9 thoughts on “If C-130s are transferred to the USFS, they will have gravity retardant tanks”

  1. “at the first available opportunity” oil change and a lube, send her out. Some of the commenters have performed maintenance on Hercs, Best of luck with this new F.S. adventure. Sounds like a whole lot of work, time and money. Seven will start and two will be completed?

      1. What I mean is how much of a priority
        is going to be given these aircraft? I will
        wager that they are not going to the front
        of the wing box line…

  2. The comments about the DC-3T retirement are a bit premature. The DC-3T will still outperform the C23B+ in terms of carrying capacity, speed, and the ability to use a plane that size in various backcountry airstrips in R-1 and R-4 as well as in New Mexico’s grass strips.
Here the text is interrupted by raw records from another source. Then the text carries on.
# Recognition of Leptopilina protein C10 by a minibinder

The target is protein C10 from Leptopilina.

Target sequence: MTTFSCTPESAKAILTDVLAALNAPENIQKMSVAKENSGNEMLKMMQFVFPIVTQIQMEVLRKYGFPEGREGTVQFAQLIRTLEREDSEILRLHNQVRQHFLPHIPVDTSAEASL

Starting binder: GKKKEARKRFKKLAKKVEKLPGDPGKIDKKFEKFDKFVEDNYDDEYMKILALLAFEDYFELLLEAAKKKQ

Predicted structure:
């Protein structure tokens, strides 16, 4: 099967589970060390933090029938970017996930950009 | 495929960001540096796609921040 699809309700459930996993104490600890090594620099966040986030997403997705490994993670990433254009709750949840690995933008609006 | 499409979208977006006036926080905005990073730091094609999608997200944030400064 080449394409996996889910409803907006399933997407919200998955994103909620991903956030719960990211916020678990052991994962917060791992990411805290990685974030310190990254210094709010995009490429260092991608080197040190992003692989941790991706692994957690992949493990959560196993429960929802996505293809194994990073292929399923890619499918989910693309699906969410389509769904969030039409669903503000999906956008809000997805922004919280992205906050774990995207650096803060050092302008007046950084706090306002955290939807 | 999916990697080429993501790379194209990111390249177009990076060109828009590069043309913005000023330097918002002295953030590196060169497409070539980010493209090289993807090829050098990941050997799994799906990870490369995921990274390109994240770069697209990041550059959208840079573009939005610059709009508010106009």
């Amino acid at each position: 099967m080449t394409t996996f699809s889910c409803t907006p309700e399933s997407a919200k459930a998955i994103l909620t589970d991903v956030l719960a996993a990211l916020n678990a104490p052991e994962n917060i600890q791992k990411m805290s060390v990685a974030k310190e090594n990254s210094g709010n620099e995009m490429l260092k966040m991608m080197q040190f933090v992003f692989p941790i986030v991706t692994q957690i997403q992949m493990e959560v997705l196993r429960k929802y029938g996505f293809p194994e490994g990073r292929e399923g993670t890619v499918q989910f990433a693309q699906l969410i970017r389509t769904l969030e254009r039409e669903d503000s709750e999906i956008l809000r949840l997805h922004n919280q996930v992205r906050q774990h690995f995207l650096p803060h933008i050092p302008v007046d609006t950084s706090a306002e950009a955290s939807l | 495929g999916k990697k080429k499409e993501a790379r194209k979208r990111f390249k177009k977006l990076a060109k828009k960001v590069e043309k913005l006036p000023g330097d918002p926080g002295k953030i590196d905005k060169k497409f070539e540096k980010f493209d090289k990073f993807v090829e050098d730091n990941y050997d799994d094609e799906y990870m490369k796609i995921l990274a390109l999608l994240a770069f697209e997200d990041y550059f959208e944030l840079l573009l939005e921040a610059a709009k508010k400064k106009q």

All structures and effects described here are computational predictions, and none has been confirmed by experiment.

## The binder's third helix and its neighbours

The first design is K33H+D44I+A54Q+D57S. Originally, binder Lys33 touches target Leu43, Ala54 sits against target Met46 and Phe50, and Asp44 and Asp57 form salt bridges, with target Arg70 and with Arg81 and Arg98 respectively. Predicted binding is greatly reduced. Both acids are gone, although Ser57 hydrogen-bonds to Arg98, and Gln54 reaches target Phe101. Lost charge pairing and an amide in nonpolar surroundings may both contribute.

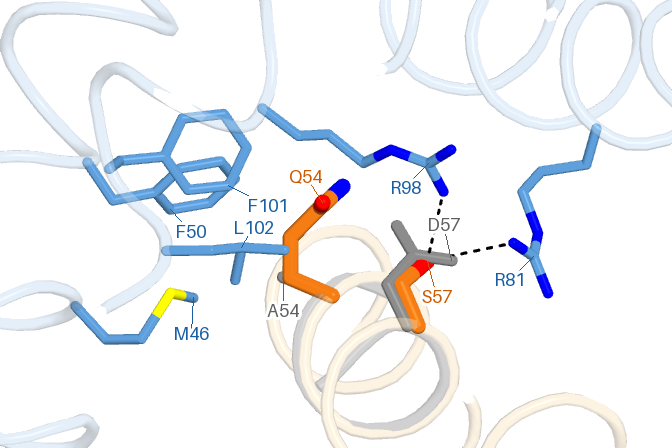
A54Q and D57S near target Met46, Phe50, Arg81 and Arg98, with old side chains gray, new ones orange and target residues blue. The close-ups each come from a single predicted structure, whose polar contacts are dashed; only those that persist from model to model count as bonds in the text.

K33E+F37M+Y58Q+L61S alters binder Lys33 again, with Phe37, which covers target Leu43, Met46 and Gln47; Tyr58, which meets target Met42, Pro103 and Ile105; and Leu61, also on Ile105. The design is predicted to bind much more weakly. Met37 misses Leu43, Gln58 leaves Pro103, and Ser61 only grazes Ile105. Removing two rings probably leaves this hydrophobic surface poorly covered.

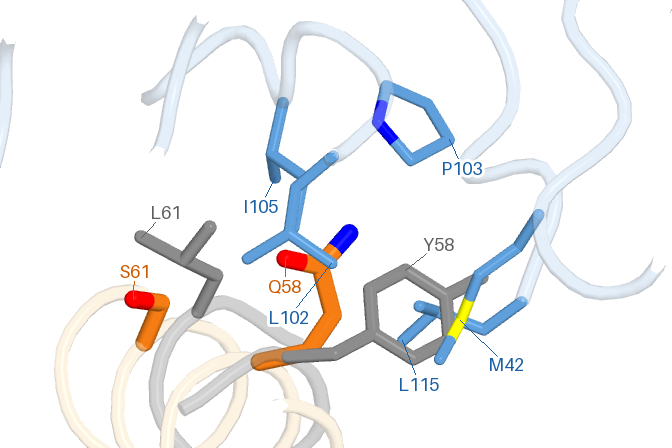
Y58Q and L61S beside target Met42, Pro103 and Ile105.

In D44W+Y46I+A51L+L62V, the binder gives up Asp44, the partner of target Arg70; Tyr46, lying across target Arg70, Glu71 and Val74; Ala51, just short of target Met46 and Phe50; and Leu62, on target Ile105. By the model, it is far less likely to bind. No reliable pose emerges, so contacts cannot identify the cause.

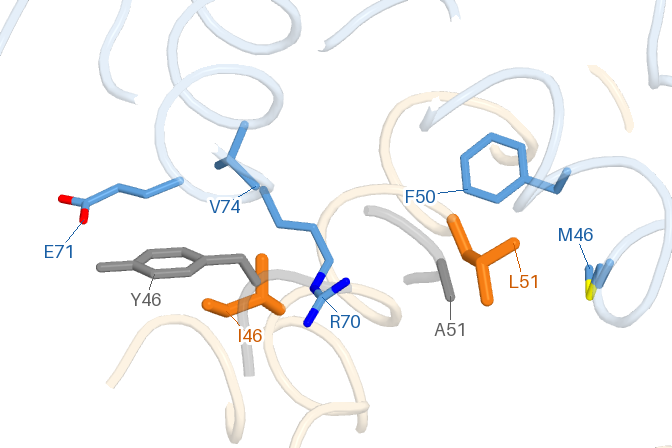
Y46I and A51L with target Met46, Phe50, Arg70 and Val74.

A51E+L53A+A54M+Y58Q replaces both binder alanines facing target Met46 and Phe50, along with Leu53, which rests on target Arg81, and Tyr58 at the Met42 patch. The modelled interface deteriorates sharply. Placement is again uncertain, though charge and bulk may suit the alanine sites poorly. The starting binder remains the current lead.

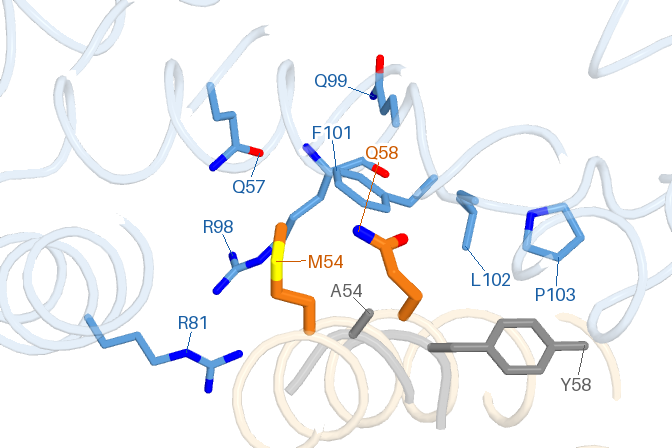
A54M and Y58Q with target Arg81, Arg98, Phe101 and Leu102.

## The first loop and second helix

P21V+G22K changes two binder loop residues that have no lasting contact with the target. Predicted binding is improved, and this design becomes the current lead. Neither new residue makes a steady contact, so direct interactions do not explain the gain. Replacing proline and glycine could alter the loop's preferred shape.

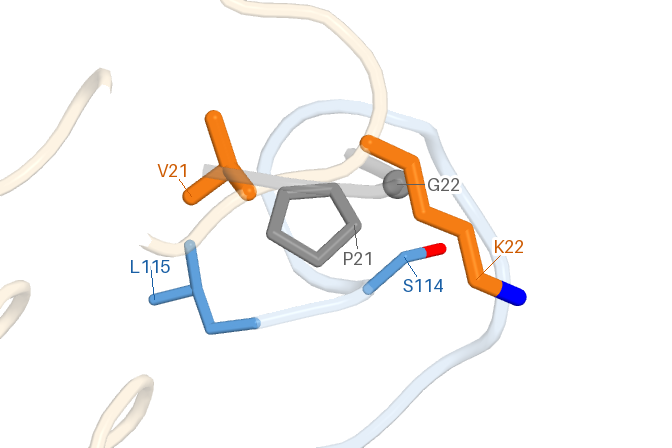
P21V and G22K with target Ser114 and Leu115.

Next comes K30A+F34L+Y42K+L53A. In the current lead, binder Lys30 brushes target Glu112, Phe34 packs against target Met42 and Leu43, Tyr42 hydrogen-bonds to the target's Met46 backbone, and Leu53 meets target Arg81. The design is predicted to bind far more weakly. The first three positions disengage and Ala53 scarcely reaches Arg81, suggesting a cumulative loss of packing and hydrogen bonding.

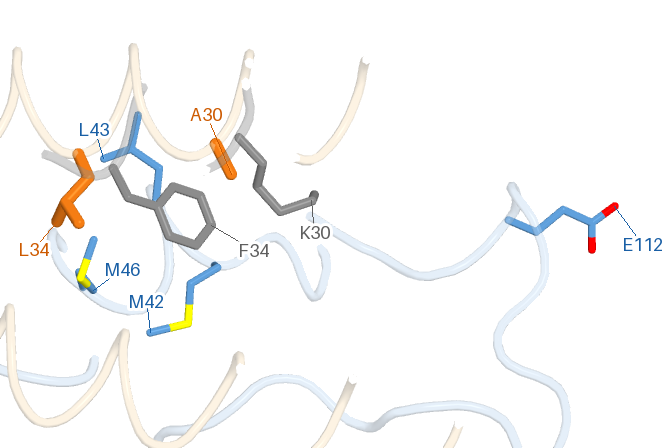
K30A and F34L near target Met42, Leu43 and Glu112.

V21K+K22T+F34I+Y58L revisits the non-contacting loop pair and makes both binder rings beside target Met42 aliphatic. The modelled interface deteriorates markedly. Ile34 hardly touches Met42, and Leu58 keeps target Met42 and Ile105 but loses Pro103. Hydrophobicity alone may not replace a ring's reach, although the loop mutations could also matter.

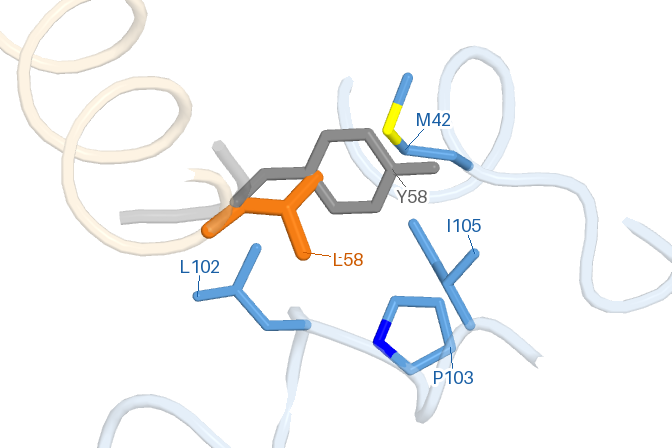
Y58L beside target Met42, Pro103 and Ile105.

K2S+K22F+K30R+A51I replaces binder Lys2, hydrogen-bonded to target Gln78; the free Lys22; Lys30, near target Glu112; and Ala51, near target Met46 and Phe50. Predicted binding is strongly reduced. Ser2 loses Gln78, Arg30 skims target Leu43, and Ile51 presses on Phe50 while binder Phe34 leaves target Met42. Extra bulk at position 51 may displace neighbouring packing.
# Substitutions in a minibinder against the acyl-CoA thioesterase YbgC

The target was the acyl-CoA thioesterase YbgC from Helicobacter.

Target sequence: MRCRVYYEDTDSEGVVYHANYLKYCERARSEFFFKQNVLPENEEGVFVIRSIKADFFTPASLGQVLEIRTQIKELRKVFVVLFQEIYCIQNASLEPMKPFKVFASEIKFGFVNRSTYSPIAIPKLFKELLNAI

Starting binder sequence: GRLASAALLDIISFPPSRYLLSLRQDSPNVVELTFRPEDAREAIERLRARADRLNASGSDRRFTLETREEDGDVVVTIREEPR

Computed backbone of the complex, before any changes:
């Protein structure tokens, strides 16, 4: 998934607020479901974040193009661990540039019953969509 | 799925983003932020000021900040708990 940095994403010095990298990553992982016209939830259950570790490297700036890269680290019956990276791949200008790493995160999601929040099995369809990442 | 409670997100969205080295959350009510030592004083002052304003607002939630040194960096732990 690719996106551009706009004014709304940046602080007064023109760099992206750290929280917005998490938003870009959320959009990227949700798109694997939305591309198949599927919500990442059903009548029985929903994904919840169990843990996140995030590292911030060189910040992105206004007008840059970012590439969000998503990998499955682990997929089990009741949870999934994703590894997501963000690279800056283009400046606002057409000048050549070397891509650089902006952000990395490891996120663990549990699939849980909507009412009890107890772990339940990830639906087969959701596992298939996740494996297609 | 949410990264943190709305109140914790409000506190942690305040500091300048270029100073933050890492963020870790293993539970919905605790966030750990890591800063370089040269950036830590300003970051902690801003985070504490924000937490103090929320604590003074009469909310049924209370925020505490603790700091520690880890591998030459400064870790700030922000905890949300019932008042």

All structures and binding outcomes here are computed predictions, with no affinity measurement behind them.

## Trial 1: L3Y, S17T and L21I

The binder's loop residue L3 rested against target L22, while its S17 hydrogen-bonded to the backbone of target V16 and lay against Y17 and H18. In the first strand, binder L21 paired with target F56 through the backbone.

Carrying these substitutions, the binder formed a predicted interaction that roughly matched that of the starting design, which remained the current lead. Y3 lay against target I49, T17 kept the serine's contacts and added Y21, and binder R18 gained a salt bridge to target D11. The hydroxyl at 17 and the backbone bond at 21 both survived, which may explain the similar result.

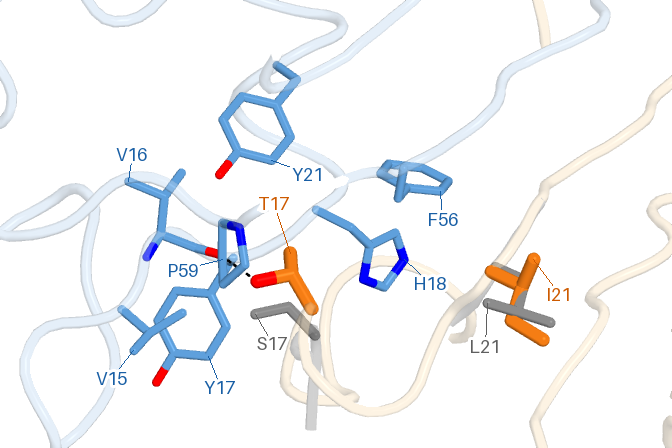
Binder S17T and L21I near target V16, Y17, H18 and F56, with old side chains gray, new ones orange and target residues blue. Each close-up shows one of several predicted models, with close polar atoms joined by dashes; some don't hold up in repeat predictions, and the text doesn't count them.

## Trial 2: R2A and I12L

Some FS managers and a smattering of commenters to this blog don’t realize the importance of an aircraft like the turbine-modified “Doug” to the fire and aviation program. In terms of the C23B+, that aircraft is well-suited to the smokejumper program yet some serious issues have not be answered as to replacement current contract aircraft. For the most part, that platform will work well in Redding, Redmond, Winthrop, Boise, Fairbanks and various “spike base” airports. However, R-1 and R-4 operations may have a problem with blanket assignment to each base. The Clear/Nez Forest needs an aircraft that can easily work in Shearer, Moose Creek, and Fish Lake airstrips. The C23B+ won’t cut it in two out of the three and maybe all three airstrips. That forest loves their twin otter for access into those airstrips. Also, how much will be the download on the C23B+ coming out of West Yellowstone on a 75+ degree day!!! West Yellowstone loves their Dornier for its speed and versatility.

    So before these new aircraft are plugged into all jump bases, fire and aviation managers need to understand the potential uses that will be lost and holes in the fire and aviation program the C23 B+ will create.

    1. Great comment.

      I believe the talk of retirement of the DC-3 is premature – for all of the reasons that you outlined plus the fact that the Forest Service isn’t necessarily great at streamlining. I’d predict that it stays on for the foreseeable future, but I also believe that the C-23s will make the fleet more efficient.

      There shouldn’t be any excuses for not having aircraft available in 2014.

  3. We will see about excuses and program integration for 2014….seeing about tight budgets, staffing and maintenance needs for 15 additional aircraft and spares…..

    Yeah 2014 ought to a phenomenal year acquiring aircraft that USFS probably is not geared up for currently.

    But I have been wrong before…

  4. I remember when I saw the first DC3T at Missoula (1989)- l was flying with Jim Mc Gowan. I had a tour by a smokejumper ,who’s name escapes me. He said: ” He**,
    some one will hang warp drive on a Doug, and they ‘ll be
    flying for star fleet!”. I wouldn’t. Count the Three out yet…

  5. Like tg…..

    I loved climbing up on the old -3T on many a winter night refueling when folks were using Basler DC 3 conversions in MSP as early as 1987.

    I am sure the feelings are equal….to my buddies who are now out of flying where they cut their teeth in aviation….with the DC3 or the 3T.

    Hard aircraft to replace…BUT the days are coming like H&P and Aero Union……that the DC3T won’ t be viewed by many land managers as it is by pilots……and it will parked in a museum…..like the other one.

    It will be like pilots shedding tears when the Huey went away from the Army…….

  6. Where are the 7 c-130s coming from? Does the CG have 7 excess c-130s? Or will the c-27s replace operational aircraft and the c-130s will not be available until after the transition.